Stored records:
*** Begin section ***

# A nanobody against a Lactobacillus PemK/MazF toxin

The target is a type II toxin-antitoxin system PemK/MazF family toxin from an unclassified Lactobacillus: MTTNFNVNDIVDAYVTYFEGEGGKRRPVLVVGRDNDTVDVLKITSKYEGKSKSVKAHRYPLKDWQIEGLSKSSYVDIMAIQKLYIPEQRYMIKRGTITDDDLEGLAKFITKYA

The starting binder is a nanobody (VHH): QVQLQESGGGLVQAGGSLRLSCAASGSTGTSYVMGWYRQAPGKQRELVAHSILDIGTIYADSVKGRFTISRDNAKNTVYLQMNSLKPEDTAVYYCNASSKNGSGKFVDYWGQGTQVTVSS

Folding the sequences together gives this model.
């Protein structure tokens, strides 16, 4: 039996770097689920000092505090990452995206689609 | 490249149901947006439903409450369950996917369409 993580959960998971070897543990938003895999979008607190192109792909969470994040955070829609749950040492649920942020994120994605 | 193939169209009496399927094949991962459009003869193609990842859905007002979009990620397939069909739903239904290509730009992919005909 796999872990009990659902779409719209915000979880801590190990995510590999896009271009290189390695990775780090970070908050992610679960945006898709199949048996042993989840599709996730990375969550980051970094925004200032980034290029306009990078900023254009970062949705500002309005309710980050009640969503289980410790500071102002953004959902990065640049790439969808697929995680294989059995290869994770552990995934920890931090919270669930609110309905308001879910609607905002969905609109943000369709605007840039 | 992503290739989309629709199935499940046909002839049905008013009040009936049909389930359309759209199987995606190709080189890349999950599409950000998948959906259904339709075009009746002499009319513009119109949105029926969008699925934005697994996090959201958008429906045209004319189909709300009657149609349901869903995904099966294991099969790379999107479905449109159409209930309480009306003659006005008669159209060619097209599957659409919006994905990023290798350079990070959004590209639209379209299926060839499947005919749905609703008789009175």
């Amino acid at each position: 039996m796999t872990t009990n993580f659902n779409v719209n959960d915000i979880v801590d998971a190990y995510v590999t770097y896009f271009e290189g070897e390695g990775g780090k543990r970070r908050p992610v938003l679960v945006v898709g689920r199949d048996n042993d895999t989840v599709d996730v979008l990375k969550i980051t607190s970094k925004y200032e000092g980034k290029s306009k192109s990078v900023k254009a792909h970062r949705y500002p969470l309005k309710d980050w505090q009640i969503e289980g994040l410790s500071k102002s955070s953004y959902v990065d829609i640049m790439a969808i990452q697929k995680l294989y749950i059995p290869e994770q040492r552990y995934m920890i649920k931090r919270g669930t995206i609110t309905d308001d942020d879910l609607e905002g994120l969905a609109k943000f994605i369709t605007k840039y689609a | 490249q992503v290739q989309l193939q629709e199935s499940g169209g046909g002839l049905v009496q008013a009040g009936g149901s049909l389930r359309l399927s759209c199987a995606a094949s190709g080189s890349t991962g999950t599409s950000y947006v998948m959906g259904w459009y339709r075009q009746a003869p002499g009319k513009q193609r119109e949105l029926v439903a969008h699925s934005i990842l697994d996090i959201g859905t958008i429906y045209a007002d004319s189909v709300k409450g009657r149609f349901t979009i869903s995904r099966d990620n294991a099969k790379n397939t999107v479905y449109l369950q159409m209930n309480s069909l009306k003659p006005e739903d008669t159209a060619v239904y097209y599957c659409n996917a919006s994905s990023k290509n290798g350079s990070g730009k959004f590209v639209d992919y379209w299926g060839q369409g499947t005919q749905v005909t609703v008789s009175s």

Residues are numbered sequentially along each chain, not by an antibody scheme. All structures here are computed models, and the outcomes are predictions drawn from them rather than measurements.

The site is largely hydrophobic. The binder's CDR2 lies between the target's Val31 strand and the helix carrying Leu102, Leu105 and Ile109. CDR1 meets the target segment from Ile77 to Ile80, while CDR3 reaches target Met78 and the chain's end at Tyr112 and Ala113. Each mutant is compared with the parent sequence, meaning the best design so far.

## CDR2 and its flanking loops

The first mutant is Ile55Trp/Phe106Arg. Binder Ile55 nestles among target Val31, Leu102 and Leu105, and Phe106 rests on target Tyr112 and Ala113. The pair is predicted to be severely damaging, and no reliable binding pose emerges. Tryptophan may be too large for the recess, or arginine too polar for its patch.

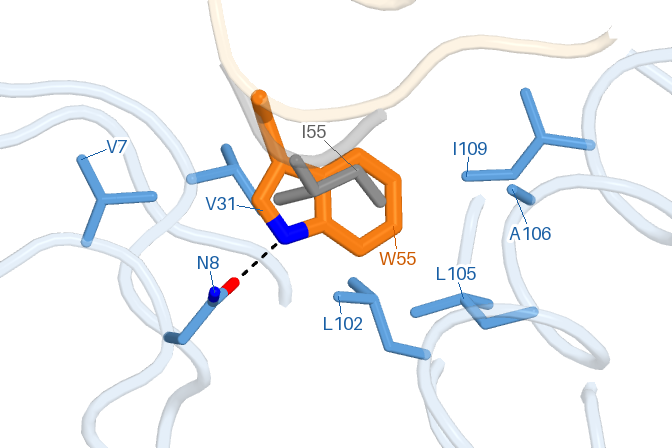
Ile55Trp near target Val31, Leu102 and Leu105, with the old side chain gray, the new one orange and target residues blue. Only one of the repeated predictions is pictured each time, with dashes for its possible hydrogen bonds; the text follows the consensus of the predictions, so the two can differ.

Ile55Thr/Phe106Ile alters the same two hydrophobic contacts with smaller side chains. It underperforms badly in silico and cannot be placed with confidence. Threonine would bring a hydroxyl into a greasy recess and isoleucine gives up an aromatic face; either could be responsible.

*** End section ***
*** Begin section ***

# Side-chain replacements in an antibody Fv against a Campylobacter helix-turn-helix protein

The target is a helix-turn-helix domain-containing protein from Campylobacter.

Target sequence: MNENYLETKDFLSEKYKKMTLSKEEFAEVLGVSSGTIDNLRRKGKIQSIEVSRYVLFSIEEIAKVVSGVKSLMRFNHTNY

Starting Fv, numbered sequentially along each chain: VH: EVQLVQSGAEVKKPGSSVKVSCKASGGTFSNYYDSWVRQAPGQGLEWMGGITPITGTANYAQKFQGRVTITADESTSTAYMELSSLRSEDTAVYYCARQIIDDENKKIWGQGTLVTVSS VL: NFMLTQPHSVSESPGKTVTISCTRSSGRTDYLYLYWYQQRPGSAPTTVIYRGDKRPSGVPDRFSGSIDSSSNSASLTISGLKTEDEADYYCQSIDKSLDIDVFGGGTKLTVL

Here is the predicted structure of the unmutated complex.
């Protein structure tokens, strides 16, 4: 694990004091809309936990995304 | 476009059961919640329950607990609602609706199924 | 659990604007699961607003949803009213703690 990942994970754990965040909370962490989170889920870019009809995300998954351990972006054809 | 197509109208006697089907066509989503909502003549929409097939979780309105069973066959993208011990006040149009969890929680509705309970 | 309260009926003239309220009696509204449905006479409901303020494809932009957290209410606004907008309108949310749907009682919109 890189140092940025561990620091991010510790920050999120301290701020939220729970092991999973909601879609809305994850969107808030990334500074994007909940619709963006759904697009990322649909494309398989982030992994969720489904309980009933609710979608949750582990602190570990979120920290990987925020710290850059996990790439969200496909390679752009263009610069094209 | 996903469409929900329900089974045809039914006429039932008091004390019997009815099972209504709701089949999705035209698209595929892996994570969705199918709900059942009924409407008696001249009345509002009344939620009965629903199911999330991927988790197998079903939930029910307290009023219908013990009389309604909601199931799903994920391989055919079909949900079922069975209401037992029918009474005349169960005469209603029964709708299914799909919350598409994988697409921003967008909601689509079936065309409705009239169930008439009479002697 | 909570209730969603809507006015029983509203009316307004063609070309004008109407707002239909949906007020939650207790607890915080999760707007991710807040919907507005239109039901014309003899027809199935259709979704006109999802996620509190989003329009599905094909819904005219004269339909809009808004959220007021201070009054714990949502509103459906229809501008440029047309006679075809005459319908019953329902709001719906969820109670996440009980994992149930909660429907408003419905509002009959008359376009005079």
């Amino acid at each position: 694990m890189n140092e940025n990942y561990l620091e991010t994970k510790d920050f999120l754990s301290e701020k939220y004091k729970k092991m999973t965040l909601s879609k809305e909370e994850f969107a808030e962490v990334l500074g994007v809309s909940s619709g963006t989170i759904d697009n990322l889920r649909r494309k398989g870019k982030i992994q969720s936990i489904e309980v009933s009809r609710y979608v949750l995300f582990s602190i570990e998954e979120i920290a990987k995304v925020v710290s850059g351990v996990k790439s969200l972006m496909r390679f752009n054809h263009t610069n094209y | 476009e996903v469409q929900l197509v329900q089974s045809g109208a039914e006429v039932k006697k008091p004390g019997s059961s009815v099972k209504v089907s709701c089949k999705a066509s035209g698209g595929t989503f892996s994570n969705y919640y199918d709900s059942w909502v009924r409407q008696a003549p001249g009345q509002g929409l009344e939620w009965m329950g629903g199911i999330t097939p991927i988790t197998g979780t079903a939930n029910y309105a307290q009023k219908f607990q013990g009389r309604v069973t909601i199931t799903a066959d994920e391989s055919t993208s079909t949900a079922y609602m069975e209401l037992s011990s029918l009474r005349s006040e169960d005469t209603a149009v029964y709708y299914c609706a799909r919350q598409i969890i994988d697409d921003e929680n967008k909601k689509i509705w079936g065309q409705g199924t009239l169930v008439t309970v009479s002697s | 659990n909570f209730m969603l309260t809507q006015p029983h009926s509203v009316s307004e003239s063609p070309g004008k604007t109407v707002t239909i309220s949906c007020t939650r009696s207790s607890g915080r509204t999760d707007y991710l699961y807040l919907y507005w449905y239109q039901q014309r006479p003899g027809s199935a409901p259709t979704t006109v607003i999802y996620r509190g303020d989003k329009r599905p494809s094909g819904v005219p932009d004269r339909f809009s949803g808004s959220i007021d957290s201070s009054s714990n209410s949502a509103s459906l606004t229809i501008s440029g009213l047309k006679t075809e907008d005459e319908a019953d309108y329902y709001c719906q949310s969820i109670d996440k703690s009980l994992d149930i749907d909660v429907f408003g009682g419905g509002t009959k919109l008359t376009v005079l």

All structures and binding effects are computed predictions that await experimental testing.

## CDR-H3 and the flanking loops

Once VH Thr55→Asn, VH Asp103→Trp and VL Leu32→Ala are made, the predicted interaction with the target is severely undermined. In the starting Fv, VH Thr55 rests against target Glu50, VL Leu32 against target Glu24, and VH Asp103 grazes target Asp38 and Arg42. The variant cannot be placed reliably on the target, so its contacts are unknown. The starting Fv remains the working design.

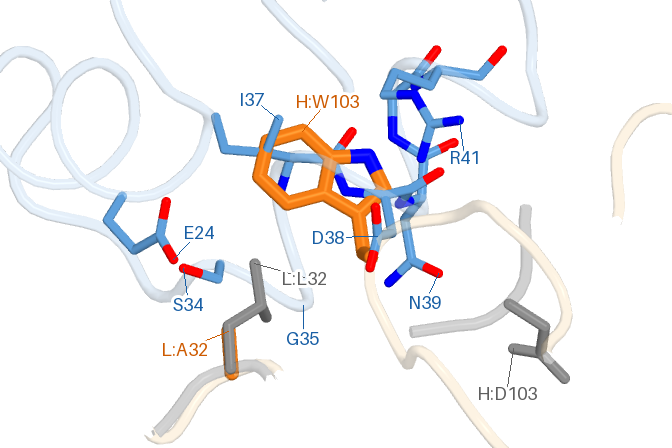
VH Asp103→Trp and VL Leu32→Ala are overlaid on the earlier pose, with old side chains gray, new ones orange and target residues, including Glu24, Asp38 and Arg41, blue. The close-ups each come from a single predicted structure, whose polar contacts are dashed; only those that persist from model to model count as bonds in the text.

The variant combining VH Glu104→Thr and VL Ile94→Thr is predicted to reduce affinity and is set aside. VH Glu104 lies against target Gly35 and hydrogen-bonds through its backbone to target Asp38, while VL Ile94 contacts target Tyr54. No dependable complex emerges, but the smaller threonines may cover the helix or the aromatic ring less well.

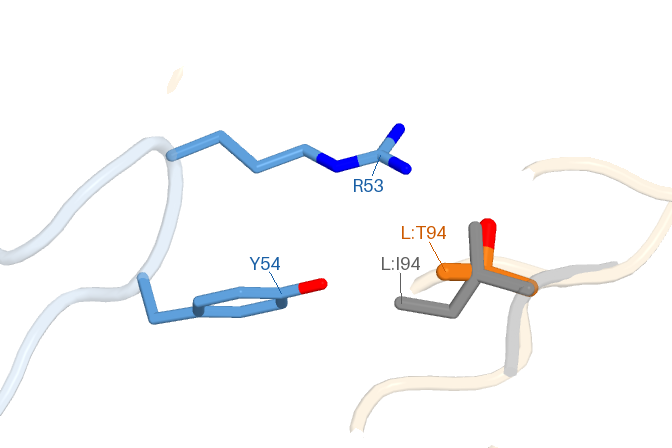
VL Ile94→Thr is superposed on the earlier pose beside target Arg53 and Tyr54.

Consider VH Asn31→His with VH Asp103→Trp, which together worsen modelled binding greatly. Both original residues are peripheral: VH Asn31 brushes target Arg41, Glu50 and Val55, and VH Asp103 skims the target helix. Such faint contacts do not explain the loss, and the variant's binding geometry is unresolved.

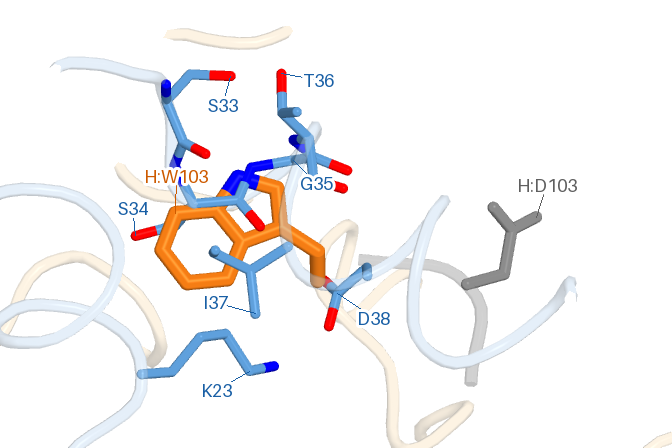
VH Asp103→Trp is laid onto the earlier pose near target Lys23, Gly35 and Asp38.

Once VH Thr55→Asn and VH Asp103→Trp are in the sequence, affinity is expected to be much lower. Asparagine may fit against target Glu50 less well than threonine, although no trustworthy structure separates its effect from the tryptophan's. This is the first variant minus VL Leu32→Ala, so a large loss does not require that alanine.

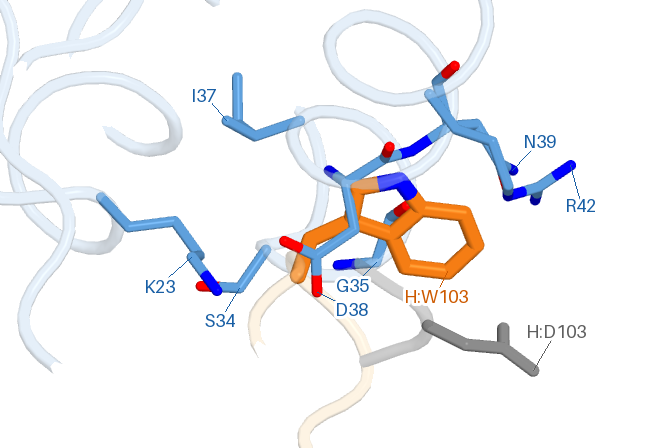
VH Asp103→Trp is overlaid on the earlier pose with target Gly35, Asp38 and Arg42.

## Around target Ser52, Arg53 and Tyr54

*** End section ***
*** Begin section ***

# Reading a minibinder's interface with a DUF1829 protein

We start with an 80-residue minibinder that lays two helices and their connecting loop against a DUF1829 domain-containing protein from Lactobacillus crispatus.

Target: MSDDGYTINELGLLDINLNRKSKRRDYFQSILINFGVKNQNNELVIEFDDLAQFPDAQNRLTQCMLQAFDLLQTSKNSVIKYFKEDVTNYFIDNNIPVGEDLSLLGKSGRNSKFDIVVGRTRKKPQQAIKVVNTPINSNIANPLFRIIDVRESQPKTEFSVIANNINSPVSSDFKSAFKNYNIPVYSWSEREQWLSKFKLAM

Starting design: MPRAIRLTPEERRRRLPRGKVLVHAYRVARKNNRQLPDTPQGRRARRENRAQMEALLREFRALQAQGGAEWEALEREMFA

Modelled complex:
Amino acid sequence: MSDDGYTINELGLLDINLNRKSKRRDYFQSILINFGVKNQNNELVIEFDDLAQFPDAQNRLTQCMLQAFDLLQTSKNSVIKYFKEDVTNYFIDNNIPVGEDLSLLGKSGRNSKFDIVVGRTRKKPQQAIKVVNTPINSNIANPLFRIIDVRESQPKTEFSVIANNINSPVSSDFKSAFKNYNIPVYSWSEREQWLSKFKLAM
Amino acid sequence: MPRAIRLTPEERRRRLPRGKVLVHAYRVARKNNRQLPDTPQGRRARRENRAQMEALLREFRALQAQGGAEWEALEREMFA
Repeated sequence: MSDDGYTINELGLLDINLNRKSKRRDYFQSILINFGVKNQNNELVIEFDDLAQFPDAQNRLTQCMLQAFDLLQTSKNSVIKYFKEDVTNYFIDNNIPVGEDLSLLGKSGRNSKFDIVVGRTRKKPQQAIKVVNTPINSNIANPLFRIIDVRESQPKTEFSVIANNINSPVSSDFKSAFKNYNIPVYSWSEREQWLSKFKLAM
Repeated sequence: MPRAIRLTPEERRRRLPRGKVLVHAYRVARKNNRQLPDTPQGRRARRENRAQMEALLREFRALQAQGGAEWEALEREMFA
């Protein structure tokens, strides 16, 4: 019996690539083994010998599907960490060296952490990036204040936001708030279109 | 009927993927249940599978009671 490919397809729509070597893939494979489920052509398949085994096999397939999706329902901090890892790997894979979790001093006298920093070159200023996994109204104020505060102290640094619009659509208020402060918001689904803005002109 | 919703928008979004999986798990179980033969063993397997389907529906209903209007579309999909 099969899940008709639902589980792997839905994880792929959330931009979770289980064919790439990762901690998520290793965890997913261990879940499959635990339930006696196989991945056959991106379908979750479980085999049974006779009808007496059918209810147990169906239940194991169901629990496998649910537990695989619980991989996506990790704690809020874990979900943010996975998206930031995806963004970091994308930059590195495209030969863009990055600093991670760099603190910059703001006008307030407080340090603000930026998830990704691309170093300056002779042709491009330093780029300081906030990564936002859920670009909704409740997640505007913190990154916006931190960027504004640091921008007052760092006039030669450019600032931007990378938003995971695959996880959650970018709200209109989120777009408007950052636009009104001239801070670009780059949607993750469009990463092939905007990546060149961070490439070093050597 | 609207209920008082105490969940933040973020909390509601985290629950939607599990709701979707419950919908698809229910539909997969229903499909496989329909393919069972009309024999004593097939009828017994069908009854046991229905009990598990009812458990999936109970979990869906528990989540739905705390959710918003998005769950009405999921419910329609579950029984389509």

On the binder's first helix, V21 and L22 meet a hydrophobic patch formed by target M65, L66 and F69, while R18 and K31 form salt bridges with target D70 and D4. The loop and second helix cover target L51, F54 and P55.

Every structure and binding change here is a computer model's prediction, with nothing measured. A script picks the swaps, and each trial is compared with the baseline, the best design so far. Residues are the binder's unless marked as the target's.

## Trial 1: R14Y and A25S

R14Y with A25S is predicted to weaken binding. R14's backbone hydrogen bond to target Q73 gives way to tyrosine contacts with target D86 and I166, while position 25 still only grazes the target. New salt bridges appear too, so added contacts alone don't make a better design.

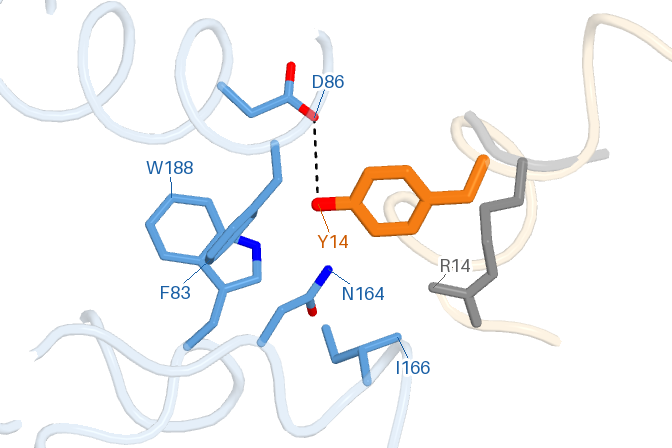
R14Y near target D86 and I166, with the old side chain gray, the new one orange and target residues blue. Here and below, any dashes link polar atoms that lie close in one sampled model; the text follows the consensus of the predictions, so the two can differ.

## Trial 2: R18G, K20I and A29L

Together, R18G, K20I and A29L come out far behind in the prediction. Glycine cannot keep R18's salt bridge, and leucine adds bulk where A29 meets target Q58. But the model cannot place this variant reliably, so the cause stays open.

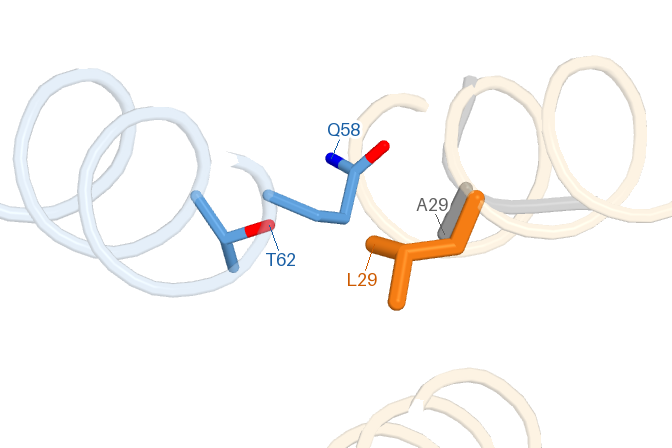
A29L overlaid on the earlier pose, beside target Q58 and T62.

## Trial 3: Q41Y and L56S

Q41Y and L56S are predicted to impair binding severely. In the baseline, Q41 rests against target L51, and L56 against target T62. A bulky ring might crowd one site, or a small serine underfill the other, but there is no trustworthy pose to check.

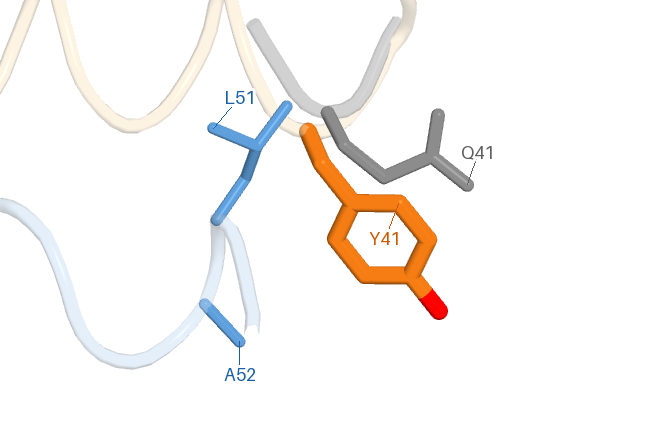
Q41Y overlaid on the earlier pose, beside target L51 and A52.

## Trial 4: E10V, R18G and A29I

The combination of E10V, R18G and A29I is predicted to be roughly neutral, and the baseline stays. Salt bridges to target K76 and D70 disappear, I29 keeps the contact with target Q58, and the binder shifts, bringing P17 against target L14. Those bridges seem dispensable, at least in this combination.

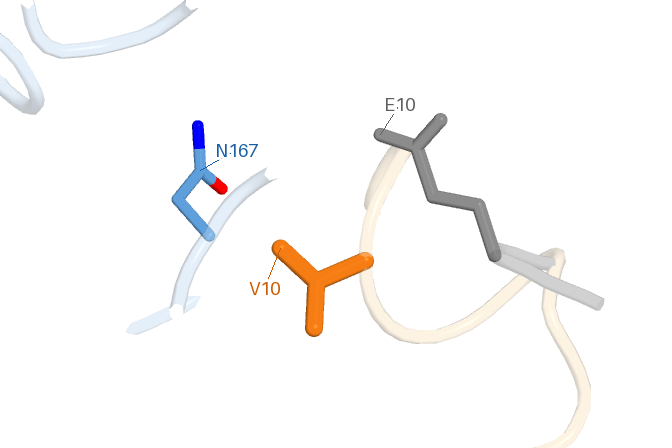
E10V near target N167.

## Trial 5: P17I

*** End section ***

Activity
Only one stretch of the entries above is needed: the lines from the one containing "A29L overlaid on" through the one containing "## Trial 5: P17I". Copy it exactly, without the pictures.

Solved exercise
A29L overlaid on the earlier pose, beside target Q58 and T62.

## Trial 3: Q41Y and L56S

Q41Y and L56S are predicted to impair binding severely. In the baseline, Q41 rests against target L51, and L56 against target T62. A bulky ring might crowd one site, or a small serine underfill the other, but there is no trustworthy pose to check.

Q41Y overlaid on the earlier pose, beside target L51 and A52.

## Trial 4: E10V, R18G and A29I

The combination of E10V, R18G and A29I is predicted to be roughly neutral, and the baseline stays. Salt bridges to target K76 and D70 disappear, I29 keeps the contact with target Q58, and the binder shifts, bringing P17 against target L14. Those bridges seem dispensable, at least in this combination.

E10V near target N167.

## Trial 5: P17I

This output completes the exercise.